きのう、いいかげんこそが人間の本質と書きました。
ちょっとわかりにくいでしょうから補足します。
いいかげんは、精神科の世界ではとても大事な概念です。もっと正確にいうなら、北海道浦河町の精神科にかかわる人びとにとっては、とても大事な暮らしの知恵です。
知り合いの早坂潔さんはよくいっていました。
「一生懸命、いいかげんをやるんだ」
精神病、とくに統合失調症や不安症のようなつらい、苦しい、不安で居ても立ってもいられないというような苦労がつづく人は、そこからなんとか逃れようとする。懸命にがんばる。そうすればするほど、いつのまにか病気に囚われている。考えれば考えるほど、堂々めぐりの泥沼で煮詰まります。
そのようなとき、どこかでふと「もう、いいかげんでいいや」と思えるかどうか。これがしばしば分かれ道になる。
林園子さんというメンバーは、幻聴が激しく不安でたまらないとき、となりにいた仲間がなにげなく「はい、これ」と飴玉を渡してくれました。それで幻聴が消え、楽になった。はじめて深呼吸ができた。薬ではなく、飴玉ひとつで。
いいかげんというのは、一生懸命になりすぎない、正面突破をめざさないことでもある。
苦労を重ねた精神障害者は、その呼吸を身につけます。そして「一生懸命、いいかげんをやるんだ」という。
だからといって病気が治るわけではない。一時しのぎだし、いつも飴玉が効くわけでもない。そうではあっても、一瞬でも救われたという思いは本人にとってかけがえのない記憶になります。
ここには、深い意味があるのではないでしょうか。
いいかげんは、一般的にはよくないこととされる。ぼくらはずっと、ちゃんとやれ、しっかりしろ、きちんとしなさい、といわれつづけてきた。暮らしのなかの多くの場面で、それは必要であり維持されるべきです。けれど人間はずっとちゃんとしてはいられない。しっかりしてばかりでは、生きていられない。

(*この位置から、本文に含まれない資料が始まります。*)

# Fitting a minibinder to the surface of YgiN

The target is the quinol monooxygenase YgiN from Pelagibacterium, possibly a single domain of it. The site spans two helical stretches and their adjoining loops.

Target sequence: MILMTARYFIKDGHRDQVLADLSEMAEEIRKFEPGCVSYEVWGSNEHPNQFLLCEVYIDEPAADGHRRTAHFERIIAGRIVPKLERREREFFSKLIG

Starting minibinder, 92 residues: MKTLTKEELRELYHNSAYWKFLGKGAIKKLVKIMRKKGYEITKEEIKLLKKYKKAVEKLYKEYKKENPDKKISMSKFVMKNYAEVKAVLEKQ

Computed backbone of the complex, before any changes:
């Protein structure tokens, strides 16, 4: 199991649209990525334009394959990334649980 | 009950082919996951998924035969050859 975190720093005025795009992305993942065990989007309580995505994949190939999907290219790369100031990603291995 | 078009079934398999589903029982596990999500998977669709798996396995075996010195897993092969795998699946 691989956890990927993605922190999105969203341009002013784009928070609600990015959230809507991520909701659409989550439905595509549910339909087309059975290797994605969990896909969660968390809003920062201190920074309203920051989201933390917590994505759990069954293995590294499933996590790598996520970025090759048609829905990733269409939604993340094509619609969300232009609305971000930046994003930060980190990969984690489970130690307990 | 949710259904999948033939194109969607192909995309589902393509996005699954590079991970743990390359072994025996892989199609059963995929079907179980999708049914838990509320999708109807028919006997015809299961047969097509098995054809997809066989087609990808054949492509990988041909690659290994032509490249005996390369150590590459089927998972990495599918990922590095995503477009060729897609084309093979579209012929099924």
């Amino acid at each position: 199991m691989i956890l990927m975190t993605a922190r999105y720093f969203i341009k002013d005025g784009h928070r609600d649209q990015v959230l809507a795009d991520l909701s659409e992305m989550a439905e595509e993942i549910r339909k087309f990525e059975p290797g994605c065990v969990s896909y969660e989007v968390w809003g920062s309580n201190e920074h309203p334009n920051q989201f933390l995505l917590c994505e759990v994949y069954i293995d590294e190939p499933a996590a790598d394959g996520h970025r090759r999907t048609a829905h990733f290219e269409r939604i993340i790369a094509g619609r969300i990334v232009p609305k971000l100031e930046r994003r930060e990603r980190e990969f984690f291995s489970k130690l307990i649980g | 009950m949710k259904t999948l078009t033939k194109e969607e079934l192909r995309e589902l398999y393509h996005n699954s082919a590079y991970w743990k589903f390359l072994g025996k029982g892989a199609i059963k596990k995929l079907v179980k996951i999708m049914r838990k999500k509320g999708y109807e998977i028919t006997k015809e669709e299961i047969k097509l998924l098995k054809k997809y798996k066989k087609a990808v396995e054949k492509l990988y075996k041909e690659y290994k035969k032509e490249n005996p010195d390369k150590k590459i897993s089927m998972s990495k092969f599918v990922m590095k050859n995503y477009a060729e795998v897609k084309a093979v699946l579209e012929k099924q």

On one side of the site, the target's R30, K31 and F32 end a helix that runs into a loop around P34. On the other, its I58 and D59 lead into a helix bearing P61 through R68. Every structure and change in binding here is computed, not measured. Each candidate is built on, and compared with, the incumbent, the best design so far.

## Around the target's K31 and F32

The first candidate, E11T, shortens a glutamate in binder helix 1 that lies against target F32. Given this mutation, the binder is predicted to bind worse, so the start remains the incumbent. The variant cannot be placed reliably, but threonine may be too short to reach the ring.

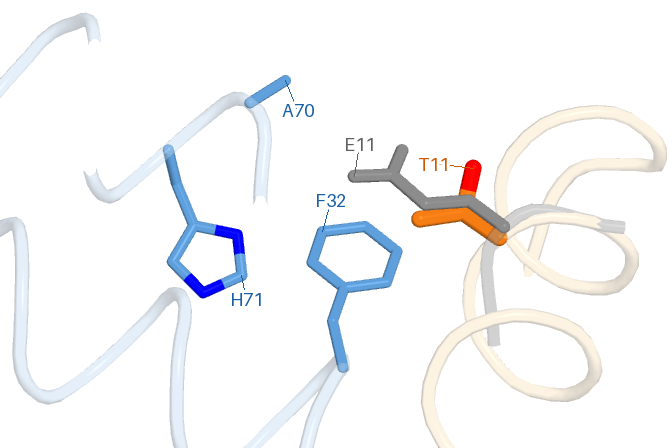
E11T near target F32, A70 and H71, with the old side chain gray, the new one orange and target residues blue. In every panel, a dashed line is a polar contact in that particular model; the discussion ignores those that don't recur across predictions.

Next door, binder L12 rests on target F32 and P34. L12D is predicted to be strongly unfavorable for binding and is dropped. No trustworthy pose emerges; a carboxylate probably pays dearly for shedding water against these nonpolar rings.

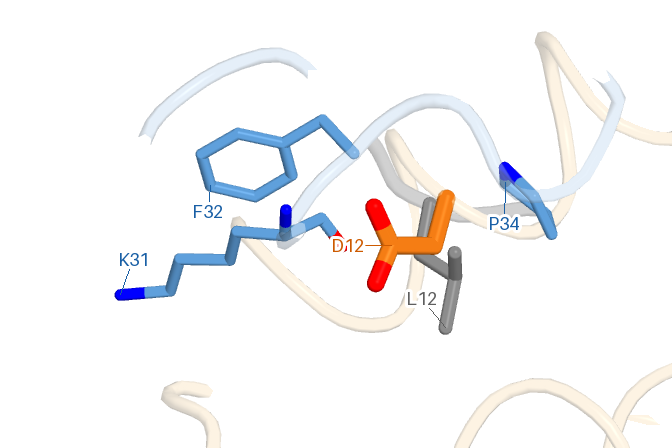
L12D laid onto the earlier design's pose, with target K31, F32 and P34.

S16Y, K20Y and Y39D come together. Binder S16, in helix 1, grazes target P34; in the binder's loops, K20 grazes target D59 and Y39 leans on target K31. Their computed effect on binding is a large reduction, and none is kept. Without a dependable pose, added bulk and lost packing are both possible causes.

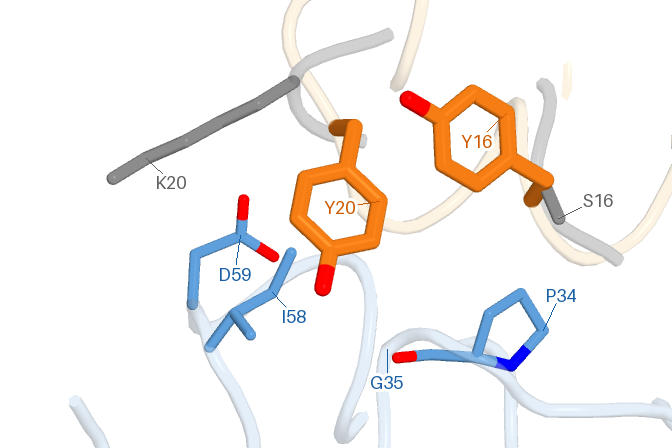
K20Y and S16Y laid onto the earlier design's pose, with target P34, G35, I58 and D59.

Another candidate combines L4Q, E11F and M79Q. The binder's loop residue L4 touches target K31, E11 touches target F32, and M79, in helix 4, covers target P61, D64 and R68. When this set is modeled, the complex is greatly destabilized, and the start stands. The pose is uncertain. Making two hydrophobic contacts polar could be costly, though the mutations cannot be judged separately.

浦河で多くの精神障害者を見ていると、人はしばしば精神障害をとおして本性を現すと思えるようになります。その精神障害は、「いいかげん」によって一時的にせよ、いつもではないにせよ、影を薄めている。これはどういうことだろうか。
人間はもともといいかげんなんじゃないか。いいかげんという本性を、あまり抑えすぎてはいけないんじゃないか。精神障害という現象を見ながら、ぼくはそんなことを考えています。